***** Task material

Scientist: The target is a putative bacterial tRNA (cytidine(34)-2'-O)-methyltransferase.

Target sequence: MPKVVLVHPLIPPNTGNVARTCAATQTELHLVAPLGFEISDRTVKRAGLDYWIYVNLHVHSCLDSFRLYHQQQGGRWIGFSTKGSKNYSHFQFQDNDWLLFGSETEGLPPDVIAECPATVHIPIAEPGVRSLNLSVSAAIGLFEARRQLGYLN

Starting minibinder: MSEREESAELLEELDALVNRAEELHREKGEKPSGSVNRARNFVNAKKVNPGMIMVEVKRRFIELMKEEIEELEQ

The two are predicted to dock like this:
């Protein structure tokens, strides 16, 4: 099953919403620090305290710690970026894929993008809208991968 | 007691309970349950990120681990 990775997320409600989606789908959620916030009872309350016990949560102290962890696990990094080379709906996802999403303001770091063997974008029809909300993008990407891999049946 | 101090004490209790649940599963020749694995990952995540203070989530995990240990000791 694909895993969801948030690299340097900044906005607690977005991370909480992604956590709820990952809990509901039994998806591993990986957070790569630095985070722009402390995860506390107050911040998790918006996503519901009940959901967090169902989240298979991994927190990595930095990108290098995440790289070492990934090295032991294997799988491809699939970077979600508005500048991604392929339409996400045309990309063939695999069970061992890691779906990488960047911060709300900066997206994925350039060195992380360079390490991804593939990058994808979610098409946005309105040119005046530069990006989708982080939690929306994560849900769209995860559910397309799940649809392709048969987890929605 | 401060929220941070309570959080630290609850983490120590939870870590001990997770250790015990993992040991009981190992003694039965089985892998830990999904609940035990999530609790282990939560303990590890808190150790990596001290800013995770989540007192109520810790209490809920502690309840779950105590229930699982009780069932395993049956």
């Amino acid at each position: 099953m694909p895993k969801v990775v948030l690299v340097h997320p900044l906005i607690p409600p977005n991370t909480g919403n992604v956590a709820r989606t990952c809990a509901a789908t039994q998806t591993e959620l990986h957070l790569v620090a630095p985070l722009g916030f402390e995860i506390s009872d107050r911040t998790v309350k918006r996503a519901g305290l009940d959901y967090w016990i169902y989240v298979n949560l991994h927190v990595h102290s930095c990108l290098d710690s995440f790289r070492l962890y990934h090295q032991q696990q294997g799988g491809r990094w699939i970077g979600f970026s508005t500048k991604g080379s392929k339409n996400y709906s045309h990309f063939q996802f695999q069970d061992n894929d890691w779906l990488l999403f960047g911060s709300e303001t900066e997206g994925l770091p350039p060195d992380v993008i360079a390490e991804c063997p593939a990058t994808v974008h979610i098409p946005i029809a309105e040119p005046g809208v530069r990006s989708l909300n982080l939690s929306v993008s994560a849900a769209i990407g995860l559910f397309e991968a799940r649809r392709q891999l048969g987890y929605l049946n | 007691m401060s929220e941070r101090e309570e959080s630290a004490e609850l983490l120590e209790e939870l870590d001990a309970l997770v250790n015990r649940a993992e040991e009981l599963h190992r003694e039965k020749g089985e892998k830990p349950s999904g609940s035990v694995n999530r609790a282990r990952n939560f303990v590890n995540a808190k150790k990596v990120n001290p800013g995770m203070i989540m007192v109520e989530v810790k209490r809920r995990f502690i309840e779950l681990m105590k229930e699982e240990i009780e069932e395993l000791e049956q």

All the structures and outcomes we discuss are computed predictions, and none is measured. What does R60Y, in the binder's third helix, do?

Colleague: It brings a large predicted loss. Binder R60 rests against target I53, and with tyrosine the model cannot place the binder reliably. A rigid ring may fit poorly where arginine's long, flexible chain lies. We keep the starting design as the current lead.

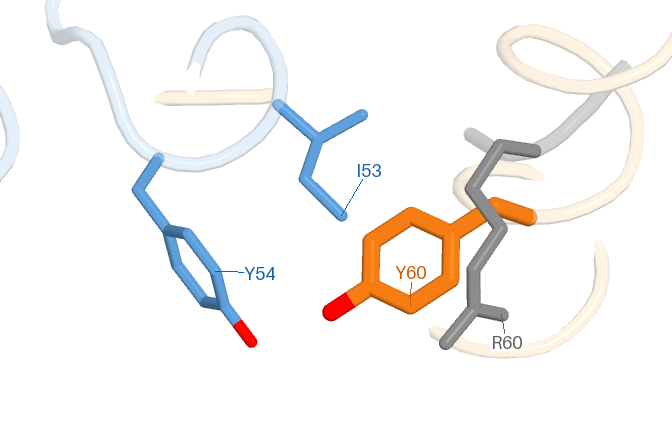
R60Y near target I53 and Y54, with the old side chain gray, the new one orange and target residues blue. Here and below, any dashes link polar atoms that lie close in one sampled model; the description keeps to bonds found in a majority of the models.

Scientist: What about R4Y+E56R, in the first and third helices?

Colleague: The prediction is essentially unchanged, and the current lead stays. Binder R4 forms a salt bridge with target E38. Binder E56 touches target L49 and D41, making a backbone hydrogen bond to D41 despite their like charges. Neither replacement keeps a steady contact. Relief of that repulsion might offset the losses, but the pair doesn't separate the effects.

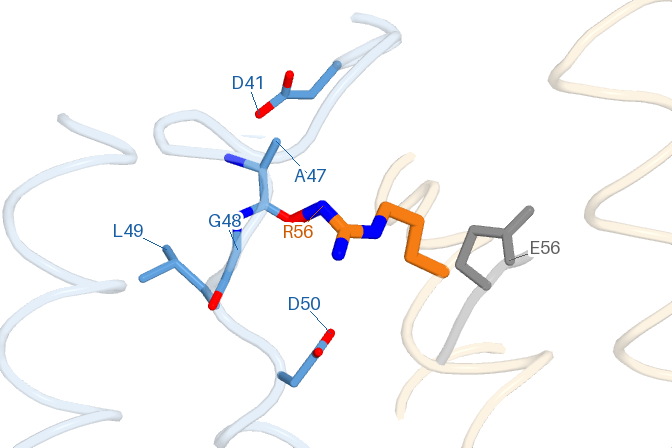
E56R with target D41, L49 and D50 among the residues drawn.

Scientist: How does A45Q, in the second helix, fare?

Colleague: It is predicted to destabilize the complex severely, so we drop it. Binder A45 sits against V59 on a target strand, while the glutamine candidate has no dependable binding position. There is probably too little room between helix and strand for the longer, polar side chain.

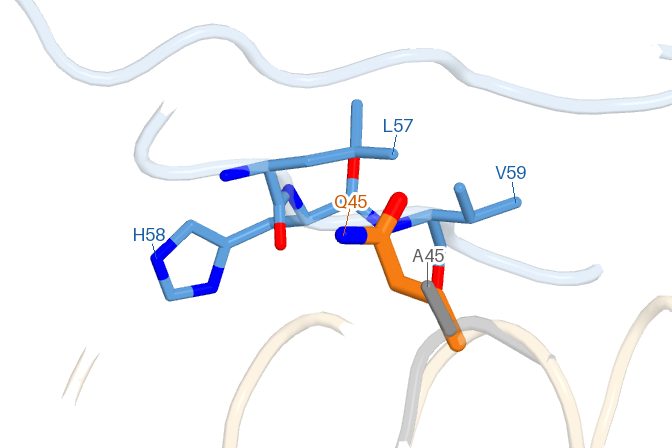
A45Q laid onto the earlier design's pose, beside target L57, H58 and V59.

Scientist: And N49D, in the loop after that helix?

**********

Work item:
Reproduce the data exactly, please, and omit its pictures.

Solution:
Scientist: The target is a putative bacterial tRNA (cytidine(34)-2'-O)-methyltransferase.

Target sequence: MPKVVLVHPLIPPNTGNVARTCAATQTELHLVAPLGFEISDRTVKRAGLDYWIYVNLHVHSCLDSFRLYHQQQGGRWIGFSTKGSKNYSHFQFQDNDWLLFGSETEGLPPDVIAECPATVHIPIAEPGVRSLNLSVSAAIGLFEARRQLGYLN

Starting minibinder: MSEREESAELLEELDALVNRAEELHREKGEKPSGSVNRARNFVNAKKVNPGMIMVEVKRRFIELMKEEIEELEQ

The two are predicted to dock like this:
């Protein structure tokens, strides 16, 4: 099953919403620090305290710690970026894929993008809208991968 | 007691309970349950990120681990 990775997320409600989606789908959620916030009872309350016990949560102290962890696990990094080379709906996802999403303001770091063997974008029809909300993008990407891999049946 | 101090004490209790649940599963020749694995990952995540203070989530995990240990000791 694909895993969801948030690299340097900044906005607690977005991370909480992604956590709820990952809990509901039994998806591993990986957070790569630095985070722009402390995860506390107050911040998790918006996503519901009940959901967090169902989240298979991994927190990595930095990108290098995440790289070492990934090295032991294997799988491809699939970077979600508005500048991604392929339409996400045309990309063939695999069970061992890691779906990488960047911060709300900066997206994925350039060195992380360079390490991804593939990058994808979610098409946005309105040119005046530069990006989708982080939690929306994560849900769209995860559910397309799940649809392709048969987890929605 | 401060929220941070309570959080630290609850983490120590939870870590001990997770250790015990993992040991009981190992003694039965089985892998830990999904609940035990999530609790282990939560303990590890808190150790990596001290800013995770989540007192109520810790209490809920502690309840779950105590229930699982009780069932395993049956």
């Amino acid at each position: 099953m694909p895993k969801v990775v948030l690299v340097h997320p900044l906005i607690p409600p977005n991370t909480g919403n992604v956590a709820r989606t990952c809990a509901a789908t039994q998806t591993e959620l990986h957070l790569v620090a630095p985070l722009g916030f402390e995860i506390s009872d107050r911040t998790v309350k918006r996503a519901g305290l009940d959901y967090w016990i169902y989240v298979n949560l991994h927190v990595h102290s930095c990108l290098d710690s995440f790289r070492l962890y990934h090295q032991q696990q294997g799988g491809r990094w699939i970077g979600f970026s508005t500048k991604g080379s392929k339409n996400y709906s045309h990309f063939q996802f695999q069970d061992n894929d890691w779906l990488l999403f960047g911060s709300e303001t900066e997206g994925l770091p350039p060195d992380v993008i360079a390490e991804c063997p593939a990058t994808v974008h979610i098409p946005i029809a309105e040119p005046g809208v530069r990006s989708l909300n982080l939690s929306v993008s994560a849900a769209i990407g995860l559910f397309e991968a799940r649809r392709q891999l048969g987890y929605l049946n | 007691m401060s929220e941070r101090e309570e959080s630290a004490e609850l983490l120590e209790e939870l870590d001990a309970l997770v250790n015990r649940a993992e040991e009981l599963h190992r003694e039965k020749g089985e892998k830990p349950s999904g609940s035990v694995n999530r609790a282990r990952n939560f303990v590890n995540a808190k150790k990596v990120n001290p800013g995770m203070i989540m007192v109520e989530v810790k209490r809920r995990f502690i309840e779950l681990m105590k229930e699982e240990i009780e069932e395993l000791e049956q």

All the structures and outcomes we discuss are computed predictions, and none is measured. What does R60Y, in the binder's third helix, do?

Colleague: It brings a large predicted loss. Binder R60 rests against target I53, and with tyrosine the model cannot place the binder reliably. A rigid ring may fit poorly where arginine's long, flexible chain lies. We keep the starting design as the current lead.

R60Y near target I53 and Y54, with the old side chain gray, the new one orange and target residues blue. Here and below, any dashes link polar atoms that lie close in one sampled model; the description keeps to bonds found in a majority of the models.

Scientist: What about R4Y+E56R, in the first and third helices?

Colleague: The prediction is essentially unchanged, and the current lead stays. Binder R4 forms a salt bridge with target E38. Binder E56 touches target L49 and D41, making a backbone hydrogen bond to D41 despite their like charges. Neither replacement keeps a steady contact. Relief of that repulsion might offset the losses, but the pair doesn't separate the effects.

E56R with target D41, L49 and D50 among the residues drawn.

Scientist: How does A45Q, in the second helix, fare?

Colleague: It is predicted to destabilize the complex severely, so we drop it. Binder A45 sits against V59 on a target strand, while the glutamine candidate has no dependable binding position. There is probably too little room between helix and strand for the longer, polar side chain.

A45Q laid onto the earlier design's pose, beside target L57, H58 and V59.

Scientist: And N49D, in the loop after that helix?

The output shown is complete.